Light's symmetry, asymmetry, and their role in nonlinear optics and ultrafast phenomena

Abstract: The analysis of symmetries is extremely useful across science. In Physics, symmetries are used to derive conservation laws and selection rules for transitions in interacting systems. In the early days of nonlinear optics (NLO), symmetries were used to formulate a set of rules for photonic processes according to the medium's symmetries that are reflected in the NLO coefficient tensor. While this approach was believed to be complete and closed, the field has recently reignited as multi-color ultrashort laser pulses with tailored polarization and spatiotemporal structures become standard in NLO. A more complete theory has been recently emerging, which aims to incorporate all possible dynamical degrees of freedom of light: spin and orbital angular momentum, spatial structure, time-dependent polarizations, temporal envelopes, etc., in addition to the symmetries of the medium.

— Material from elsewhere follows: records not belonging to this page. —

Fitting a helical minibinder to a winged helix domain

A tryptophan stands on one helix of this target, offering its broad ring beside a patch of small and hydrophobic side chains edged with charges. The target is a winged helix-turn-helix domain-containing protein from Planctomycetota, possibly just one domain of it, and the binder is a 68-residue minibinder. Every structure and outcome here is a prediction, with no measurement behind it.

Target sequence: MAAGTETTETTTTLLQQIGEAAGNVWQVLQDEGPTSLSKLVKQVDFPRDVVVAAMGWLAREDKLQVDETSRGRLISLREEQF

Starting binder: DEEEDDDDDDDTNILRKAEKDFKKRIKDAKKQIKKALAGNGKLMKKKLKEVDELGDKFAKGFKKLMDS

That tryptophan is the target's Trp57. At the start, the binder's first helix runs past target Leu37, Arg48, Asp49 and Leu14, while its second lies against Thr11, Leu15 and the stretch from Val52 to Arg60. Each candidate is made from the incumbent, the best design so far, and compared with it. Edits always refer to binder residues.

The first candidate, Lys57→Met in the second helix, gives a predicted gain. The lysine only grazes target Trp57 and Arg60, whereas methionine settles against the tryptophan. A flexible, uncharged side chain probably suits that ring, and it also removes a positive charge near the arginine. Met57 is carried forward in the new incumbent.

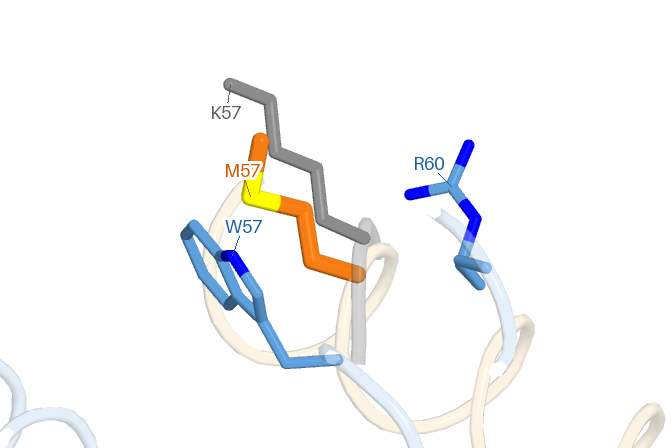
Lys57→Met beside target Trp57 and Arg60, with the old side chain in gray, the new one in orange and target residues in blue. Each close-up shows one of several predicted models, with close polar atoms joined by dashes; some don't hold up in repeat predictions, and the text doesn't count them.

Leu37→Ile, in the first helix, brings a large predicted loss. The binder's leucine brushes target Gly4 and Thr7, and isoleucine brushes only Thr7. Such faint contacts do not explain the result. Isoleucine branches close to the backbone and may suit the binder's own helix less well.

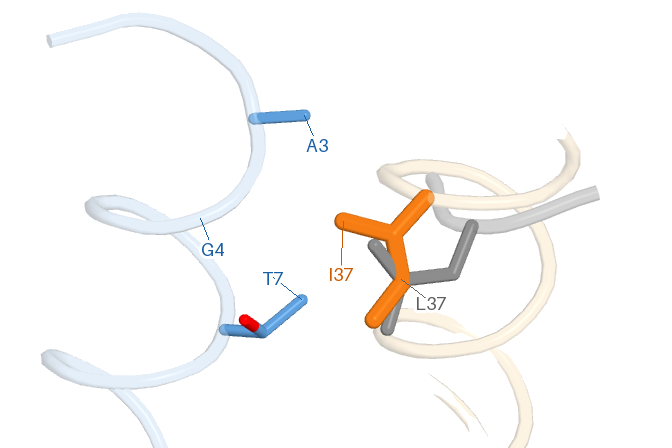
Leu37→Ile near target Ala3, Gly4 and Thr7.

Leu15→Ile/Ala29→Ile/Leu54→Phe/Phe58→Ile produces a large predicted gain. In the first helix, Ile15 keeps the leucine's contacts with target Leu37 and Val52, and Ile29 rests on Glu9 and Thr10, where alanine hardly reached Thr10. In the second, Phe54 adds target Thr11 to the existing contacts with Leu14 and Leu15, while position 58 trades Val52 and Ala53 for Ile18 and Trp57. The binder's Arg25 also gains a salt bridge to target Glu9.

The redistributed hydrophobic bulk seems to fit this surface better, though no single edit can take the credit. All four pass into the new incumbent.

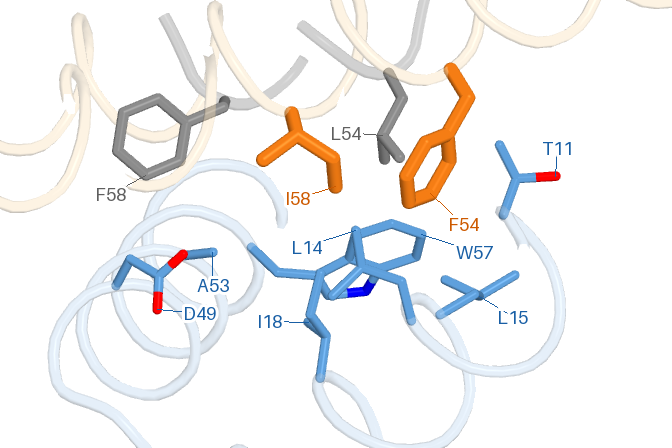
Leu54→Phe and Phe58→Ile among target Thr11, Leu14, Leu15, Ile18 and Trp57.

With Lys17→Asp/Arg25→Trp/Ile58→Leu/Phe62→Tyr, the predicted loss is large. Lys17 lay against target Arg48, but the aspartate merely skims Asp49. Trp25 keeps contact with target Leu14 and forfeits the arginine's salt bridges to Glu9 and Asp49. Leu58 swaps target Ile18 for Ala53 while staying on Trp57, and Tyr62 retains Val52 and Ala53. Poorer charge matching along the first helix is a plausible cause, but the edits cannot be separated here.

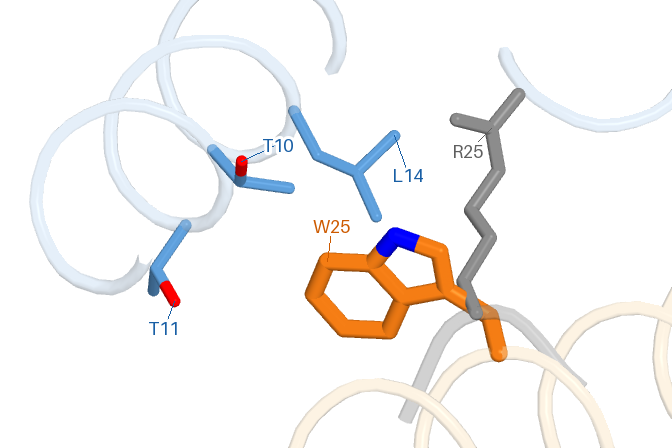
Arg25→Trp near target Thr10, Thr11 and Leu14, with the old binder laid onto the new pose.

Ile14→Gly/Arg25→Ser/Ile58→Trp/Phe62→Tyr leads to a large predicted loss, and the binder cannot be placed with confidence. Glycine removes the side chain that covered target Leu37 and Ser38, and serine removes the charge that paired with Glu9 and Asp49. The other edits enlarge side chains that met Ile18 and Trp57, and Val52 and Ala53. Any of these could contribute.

This theoretical development is also accompanied by experimental advances that rely on tailored light beams that can now be generated with ever-increasing complexity, including topologies in real and a variety of synthetic dimensions, carrying poly-chromatic carrier waves, time-dependent varying angular momenta, local-chirality, and more. The nonlinear interactions between light fields with unique symmetries (or asymmetries) and matter is especially appealing, since that holds the key for developing new ultrafast spectroscopies with sub-femtosecond resolution, for exerting exact control over matter, and improving our fundamental understanding of how light and matter interact. We review these recent advances in this expanding field, focusing on the theory, its implications, and seminal experiments. We aim to establish a comprehensive database of symmetries and selection rules governing NLO light-matter interactions within the emerging new formalism, and invite the scientific community to contribute to this effort.